# Entries shown:
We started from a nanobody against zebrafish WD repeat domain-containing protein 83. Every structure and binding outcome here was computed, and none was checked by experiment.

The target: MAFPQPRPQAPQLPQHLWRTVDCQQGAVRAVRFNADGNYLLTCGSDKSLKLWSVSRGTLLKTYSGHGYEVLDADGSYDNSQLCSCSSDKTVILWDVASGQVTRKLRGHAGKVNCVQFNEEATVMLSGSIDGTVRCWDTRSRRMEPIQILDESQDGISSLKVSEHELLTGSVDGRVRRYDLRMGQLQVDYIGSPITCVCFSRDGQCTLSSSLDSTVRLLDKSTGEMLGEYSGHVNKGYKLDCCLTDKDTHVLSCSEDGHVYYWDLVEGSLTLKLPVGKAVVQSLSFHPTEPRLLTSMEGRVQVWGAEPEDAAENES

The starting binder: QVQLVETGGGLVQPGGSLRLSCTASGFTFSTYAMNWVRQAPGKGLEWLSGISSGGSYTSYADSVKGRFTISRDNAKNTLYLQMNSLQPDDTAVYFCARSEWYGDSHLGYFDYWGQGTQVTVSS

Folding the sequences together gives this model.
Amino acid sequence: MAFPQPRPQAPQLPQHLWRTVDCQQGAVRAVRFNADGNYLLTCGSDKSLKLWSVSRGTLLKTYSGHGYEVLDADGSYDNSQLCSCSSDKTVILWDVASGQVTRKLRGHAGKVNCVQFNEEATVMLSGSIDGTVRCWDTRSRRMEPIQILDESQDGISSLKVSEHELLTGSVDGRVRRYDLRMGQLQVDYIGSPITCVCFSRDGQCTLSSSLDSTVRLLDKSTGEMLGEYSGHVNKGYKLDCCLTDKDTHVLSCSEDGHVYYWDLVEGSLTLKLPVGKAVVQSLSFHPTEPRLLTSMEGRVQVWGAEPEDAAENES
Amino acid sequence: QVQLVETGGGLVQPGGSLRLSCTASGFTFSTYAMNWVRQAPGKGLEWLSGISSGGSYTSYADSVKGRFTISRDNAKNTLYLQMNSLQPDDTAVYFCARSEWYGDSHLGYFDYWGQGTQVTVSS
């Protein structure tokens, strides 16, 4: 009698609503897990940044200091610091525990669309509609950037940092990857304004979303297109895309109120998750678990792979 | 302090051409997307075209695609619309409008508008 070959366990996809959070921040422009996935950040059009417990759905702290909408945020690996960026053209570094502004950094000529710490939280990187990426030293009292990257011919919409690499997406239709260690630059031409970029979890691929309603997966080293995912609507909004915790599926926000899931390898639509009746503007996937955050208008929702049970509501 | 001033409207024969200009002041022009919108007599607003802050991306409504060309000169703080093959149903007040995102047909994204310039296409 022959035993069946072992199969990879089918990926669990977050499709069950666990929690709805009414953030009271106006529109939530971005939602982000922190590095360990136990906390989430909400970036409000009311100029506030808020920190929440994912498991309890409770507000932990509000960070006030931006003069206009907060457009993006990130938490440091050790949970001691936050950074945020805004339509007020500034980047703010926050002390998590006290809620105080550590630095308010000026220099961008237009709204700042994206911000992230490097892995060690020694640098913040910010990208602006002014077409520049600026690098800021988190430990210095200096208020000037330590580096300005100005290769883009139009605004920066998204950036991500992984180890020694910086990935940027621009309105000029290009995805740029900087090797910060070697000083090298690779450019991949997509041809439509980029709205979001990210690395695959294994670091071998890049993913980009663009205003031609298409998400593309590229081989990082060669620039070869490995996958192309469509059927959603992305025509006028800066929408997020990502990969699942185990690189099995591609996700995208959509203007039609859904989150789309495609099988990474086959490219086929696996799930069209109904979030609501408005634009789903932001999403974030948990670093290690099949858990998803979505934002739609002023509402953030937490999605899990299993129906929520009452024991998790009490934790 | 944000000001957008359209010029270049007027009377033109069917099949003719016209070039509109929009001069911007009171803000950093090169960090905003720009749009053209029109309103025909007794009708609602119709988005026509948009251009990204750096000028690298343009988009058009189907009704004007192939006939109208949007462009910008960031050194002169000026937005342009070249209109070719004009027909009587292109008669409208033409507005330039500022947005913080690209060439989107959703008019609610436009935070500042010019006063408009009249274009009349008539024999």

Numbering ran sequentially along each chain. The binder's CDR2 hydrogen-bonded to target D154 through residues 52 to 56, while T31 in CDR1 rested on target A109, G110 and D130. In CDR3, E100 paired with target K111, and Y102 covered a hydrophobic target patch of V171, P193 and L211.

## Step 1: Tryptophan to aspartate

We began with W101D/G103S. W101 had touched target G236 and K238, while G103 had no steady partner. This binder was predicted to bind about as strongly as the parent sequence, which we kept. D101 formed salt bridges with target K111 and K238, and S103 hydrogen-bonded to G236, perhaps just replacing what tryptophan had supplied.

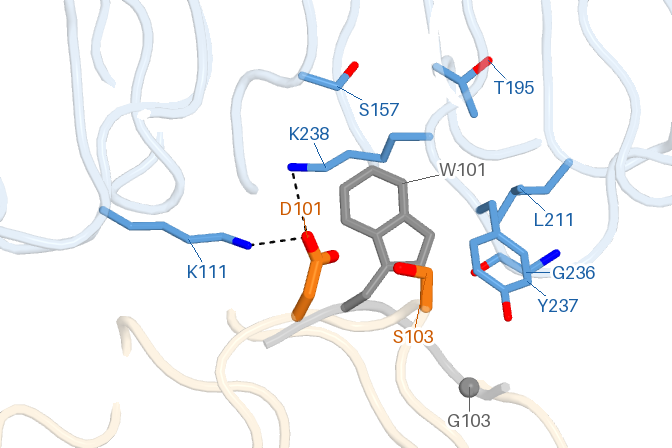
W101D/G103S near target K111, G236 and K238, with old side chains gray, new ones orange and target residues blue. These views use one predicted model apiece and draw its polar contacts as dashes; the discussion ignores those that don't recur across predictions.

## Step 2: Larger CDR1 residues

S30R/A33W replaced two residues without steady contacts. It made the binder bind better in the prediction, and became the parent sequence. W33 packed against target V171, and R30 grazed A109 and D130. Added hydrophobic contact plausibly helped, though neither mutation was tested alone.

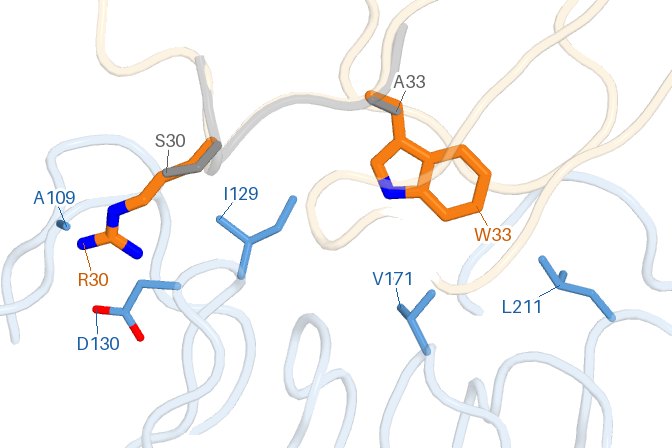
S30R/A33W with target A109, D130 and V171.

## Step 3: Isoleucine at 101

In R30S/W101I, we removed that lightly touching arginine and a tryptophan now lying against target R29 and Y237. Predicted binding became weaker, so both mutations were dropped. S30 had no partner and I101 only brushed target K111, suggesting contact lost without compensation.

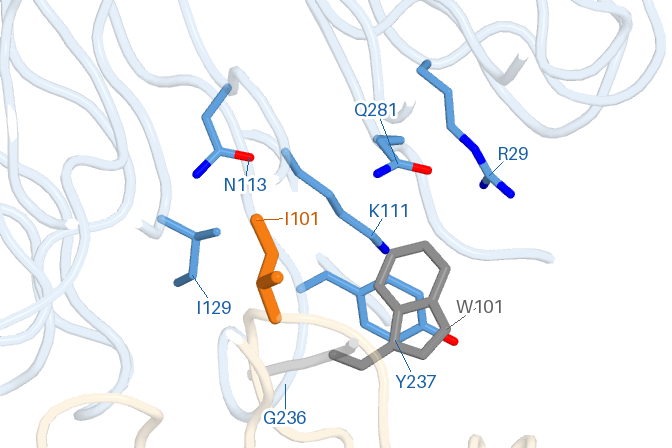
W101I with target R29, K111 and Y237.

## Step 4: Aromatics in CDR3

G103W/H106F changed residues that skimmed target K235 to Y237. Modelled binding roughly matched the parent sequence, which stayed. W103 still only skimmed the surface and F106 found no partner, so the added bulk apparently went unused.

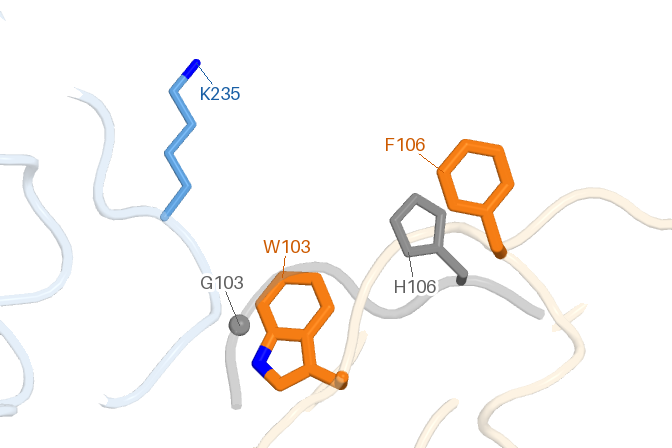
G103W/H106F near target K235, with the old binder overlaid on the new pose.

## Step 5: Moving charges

# Required action:
Repeat all entries exactly. Skip the pictures.

# Answer to this task:
We started from a nanobody against zebrafish WD repeat domain-containing protein 83. Every structure and binding outcome here was computed, and none was checked by experiment.

The target: MAFPQPRPQAPQLPQHLWRTVDCQQGAVRAVRFNADGNYLLTCGSDKSLKLWSVSRGTLLKTYSGHGYEVLDADGSYDNSQLCSCSSDKTVILWDVASGQVTRKLRGHAGKVNCVQFNEEATVMLSGSIDGTVRCWDTRSRRMEPIQILDESQDGISSLKVSEHELLTGSVDGRVRRYDLRMGQLQVDYIGSPITCVCFSRDGQCTLSSSLDSTVRLLDKSTGEMLGEYSGHVNKGYKLDCCLTDKDTHVLSCSEDGHVYYWDLVEGSLTLKLPVGKAVVQSLSFHPTEPRLLTSMEGRVQVWGAEPEDAAENES

The starting binder: QVQLVETGGGLVQPGGSLRLSCTASGFTFSTYAMNWVRQAPGKGLEWLSGISSGGSYTSYADSVKGRFTISRDNAKNTLYLQMNSLQPDDTAVYFCARSEWYGDSHLGYFDYWGQGTQVTVSS

Folding the sequences together gives this model.
Amino acid sequence: MAFPQPRPQAPQLPQHLWRTVDCQQGAVRAVRFNADGNYLLTCGSDKSLKLWSVSRGTLLKTYSGHGYEVLDADGSYDNSQLCSCSSDKTVILWDVASGQVTRKLRGHAGKVNCVQFNEEATVMLSGSIDGTVRCWDTRSRRMEPIQILDESQDGISSLKVSEHELLTGSVDGRVRRYDLRMGQLQVDYIGSPITCVCFSRDGQCTLSSSLDSTVRLLDKSTGEMLGEYSGHVNKGYKLDCCLTDKDTHVLSCSEDGHVYYWDLVEGSLTLKLPVGKAVVQSLSFHPTEPRLLTSMEGRVQVWGAEPEDAAENES
Amino acid sequence: QVQLVETGGGLVQPGGSLRLSCTASGFTFSTYAMNWVRQAPGKGLEWLSGISSGGSYTSYADSVKGRFTISRDNAKNTLYLQMNSLQPDDTAVYFCARSEWYGDSHLGYFDYWGQGTQVTVSS
């Protein structure tokens, strides 16, 4: 009698609503897990940044200091610091525990669309509609950037940092990857304004979303297109895309109120998750678990792979 | 302090051409997307075209695609619309409008508008 070959366990996809959070921040422009996935950040059009417990759905702290909408945020690996960026053209570094502004950094000529710490939280990187990426030293009292990257011919919409690499997406239709260690630059031409970029979890691929309603997966080293995912609507909004915790599926926000899931390898639509009746503007996937955050208008929702049970509501 | 001033409207024969200009002041022009919108007599607003802050991306409504060309000169703080093959149903007040995102047909994204310039296409 022959035993069946072992199969990879089918990926669990977050499709069950666990929690709805009414953030009271106006529109939530971005939602982000922190590095360990136990906390989430909400970036409000009311100029506030808020920190929440994912498991309890409770507000932990509000960070006030931006003069206009907060457009993006990130938490440091050790949970001691936050950074945020805004339509007020500034980047703010926050002390998590006290809620105080550590630095308010000026220099961008237009709204700042994206911000992230490097892995060690020694640098913040910010990208602006002014077409520049600026690098800021988190430990210095200096208020000037330590580096300005100005290769883009139009605004920066998204950036991500992984180890020694910086990935940027621009309105000029290009995805740029900087090797910060070697000083090298690779450019991949997509041809439509980029709205979001990210690395695959294994670091071998890049993913980009663009205003031609298409998400593309590229081989990082060669620039070869490995996958192309469509059927959603992305025509006028800066929408997020990502990969699942185990690189099995591609996700995208959509203007039609859904989150789309495609099988990474086959490219086929696996799930069209109904979030609501408005634009789903932001999403974030948990670093290690099949858990998803979505934002739609002023509402953030937490999605899990299993129906929520009452024991998790009490934790 | 944000000001957008359209010029270049007027009377033109069917099949003719016209070039509109929009001069911007009171803000950093090169960090905003720009749009053209029109309103025909007794009708609602119709988005026509948009251009990204750096000028690298343009988009058009189907009704004007192939006939109208949007462009910008960031050194002169000026937005342009070249209109070719004009027909009587292109008669409208033409507005330039500022947005913080690209060439989107959703008019609610436009935070500042010019006063408009009249274009009349008539024999």

Numbering ran sequentially along each chain. The binder's CDR2 hydrogen-bonded to target D154 through residues 52 to 56, while T31 in CDR1 rested on target A109, G110 and D130. In CDR3, E100 paired with target K111, and Y102 covered a hydrophobic target patch of V171, P193 and L211.

## Step 1: Tryptophan to aspartate

We began with W101D/G103S. W101 had touched target G236 and K238, while G103 had no steady partner. This binder was predicted to bind about as strongly as the parent sequence, which we kept. D101 formed salt bridges with target K111 and K238, and S103 hydrogen-bonded to G236, perhaps just replacing what tryptophan had supplied.

W101D/G103S near target K111, G236 and K238, with old side chains gray, new ones orange and target residues blue. These views use one predicted model apiece and draw its polar contacts as dashes; the discussion ignores those that don't recur across predictions.

## Step 2: Larger CDR1 residues

S30R/A33W replaced two residues without steady contacts. It made the binder bind better in the prediction, and became the parent sequence. W33 packed against target V171, and R30 grazed A109 and D130. Added hydrophobic contact plausibly helped, though neither mutation was tested alone.

S30R/A33W with target A109, D130 and V171.

## Step 3: Isoleucine at 101

In R30S/W101I, we removed that lightly touching arginine and a tryptophan now lying against target R29 and Y237. Predicted binding became weaker, so both mutations were dropped. S30 had no partner and I101 only brushed target K111, suggesting contact lost without compensation.

W101I with target R29, K111 and Y237.

## Step 4: Aromatics in CDR3

G103W/H106F changed residues that skimmed target K235 to Y237. Modelled binding roughly matched the parent sequence, which stayed. W103 still only skimmed the surface and F106 found no partner, so the added bulk apparently went unused.

G103W/H106F near target K235, with the old binder overlaid on the new pose.

## Step 5: Moving charges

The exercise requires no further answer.